杨棠急忙纵身而起,拳头上裹着一层亮光猛击而出,只听“呯”一声大响,弯月消失,杨棠跌下地来,拳头上渗出了鲜血。
抬头一看,黑衣中年人身在空中,轻飘飘的手掌中闪着光,不知在凝聚何等招式。
突然间林中暗了下来,一个巨大无比的圆球充斥在半空,发出森森黑光,将这里映成了一个黑暗的世界。
“暗月一击!”黑衣人大吼一声,狠狠地砸了下来。
“裂天式!”
双手猛挥,杨棠将得自地下石室的裂天指法使出。掌指间爆发出一道道金色神芒,如无数锋利的剑刃一般,狂射而出,方圆数丈虚空里全被绚烂的光芒淹没。
“嗤,嗤。”空中尖厉声不绝于耳,黑色圆球被金色神芒高速切割,化为一缕缕黑烟,变的越来越小,转眼便已消失。

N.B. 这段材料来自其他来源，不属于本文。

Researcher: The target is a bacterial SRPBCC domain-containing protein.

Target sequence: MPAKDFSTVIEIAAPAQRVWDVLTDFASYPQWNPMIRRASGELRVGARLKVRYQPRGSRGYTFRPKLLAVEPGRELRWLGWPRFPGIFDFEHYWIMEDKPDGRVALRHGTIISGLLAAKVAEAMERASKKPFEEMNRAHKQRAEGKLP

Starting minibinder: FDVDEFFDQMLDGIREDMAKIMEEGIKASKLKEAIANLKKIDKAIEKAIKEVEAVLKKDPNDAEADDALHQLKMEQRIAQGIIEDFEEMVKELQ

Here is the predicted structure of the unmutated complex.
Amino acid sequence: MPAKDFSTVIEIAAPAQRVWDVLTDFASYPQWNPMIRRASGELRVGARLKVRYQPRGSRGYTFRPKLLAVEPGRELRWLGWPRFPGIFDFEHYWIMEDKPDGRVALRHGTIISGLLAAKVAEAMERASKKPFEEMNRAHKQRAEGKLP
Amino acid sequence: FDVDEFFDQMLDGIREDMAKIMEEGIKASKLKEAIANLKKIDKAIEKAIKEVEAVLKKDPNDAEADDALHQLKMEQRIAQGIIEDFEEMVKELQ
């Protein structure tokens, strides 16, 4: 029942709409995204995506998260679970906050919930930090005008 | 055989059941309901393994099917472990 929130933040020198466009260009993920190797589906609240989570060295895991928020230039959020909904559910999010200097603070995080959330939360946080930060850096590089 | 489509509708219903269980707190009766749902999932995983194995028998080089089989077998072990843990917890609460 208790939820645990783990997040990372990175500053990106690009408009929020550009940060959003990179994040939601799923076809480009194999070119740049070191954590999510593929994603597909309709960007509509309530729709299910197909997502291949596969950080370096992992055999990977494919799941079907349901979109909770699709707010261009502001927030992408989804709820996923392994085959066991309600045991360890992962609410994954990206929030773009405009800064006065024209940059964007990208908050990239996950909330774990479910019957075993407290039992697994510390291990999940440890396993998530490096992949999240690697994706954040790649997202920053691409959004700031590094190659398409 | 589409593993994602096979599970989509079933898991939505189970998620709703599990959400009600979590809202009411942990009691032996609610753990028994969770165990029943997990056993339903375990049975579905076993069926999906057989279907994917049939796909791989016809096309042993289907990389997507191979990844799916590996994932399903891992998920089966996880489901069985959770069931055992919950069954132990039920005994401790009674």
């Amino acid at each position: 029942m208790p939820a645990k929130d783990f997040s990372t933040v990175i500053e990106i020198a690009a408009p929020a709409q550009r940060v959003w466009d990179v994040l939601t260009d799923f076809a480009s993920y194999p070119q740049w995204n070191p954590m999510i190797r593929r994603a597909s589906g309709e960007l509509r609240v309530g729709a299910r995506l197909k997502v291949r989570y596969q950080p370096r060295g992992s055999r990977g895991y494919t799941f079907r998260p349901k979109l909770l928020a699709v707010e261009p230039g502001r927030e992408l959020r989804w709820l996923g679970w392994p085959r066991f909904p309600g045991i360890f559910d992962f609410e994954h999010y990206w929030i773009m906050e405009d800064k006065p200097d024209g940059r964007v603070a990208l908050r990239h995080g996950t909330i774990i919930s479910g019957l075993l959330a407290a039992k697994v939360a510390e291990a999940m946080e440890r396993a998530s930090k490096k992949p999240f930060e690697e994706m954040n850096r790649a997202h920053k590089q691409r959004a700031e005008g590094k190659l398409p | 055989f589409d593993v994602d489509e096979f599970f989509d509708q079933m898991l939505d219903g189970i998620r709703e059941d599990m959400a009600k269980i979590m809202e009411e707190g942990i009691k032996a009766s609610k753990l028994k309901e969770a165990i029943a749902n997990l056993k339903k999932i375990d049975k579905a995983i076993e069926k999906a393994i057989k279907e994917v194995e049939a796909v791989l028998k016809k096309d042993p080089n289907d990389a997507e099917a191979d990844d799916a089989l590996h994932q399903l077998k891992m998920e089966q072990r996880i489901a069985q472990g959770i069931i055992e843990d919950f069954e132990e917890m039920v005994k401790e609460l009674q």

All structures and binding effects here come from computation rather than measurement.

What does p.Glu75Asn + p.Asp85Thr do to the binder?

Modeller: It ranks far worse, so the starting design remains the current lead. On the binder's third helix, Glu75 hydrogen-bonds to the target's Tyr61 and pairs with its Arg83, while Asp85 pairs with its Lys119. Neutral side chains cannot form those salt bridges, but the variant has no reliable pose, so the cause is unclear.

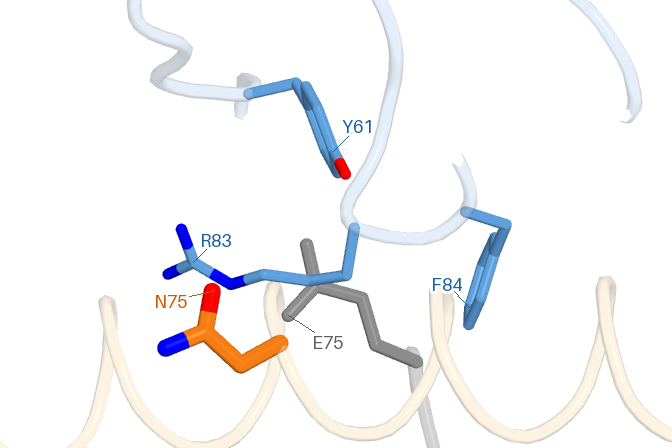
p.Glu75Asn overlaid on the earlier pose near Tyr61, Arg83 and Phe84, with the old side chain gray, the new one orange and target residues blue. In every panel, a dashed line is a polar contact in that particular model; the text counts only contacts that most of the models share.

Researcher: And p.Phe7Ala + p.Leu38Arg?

腿一弹,杨棠高高腾跃而起,双手变拳,惊天式闪电击出,转眼间已是轰出千百拳。
黑衣人冷冷一笑,手中玉盘化为一只月形弯刀,一刀斩出,没有风声,只有月光。
拳影,月光碰撞在一起,竟然有若实物一般,爆起了阵阵火光,余波劲风四溢,将周围的巨树震得拦腰而断,漫天的神光将阴暗的林内映得一片通亮。
杨棠在空中感觉压力巨大,黑衣人刀光能量强横无匹,难以承受,就在甫一接触间,就已经连续吐了三四口鲜血。
一口气已竭,便飘下地来,看着仍伫立空中的黑衣人,心中暗道不妙。虽然这三式武学精妙绝伦,但自已只是稍懂皮毛,功法修行也不及对方高深。自已在空中只能保持一时,进入蜕凡境方能踏空而行,如此看来,对方修行至少高出了一个境界。上次虽侥幸击杀了蜕凡境的史语强,但那是偷袭,若是正面战斗却是绝无生理。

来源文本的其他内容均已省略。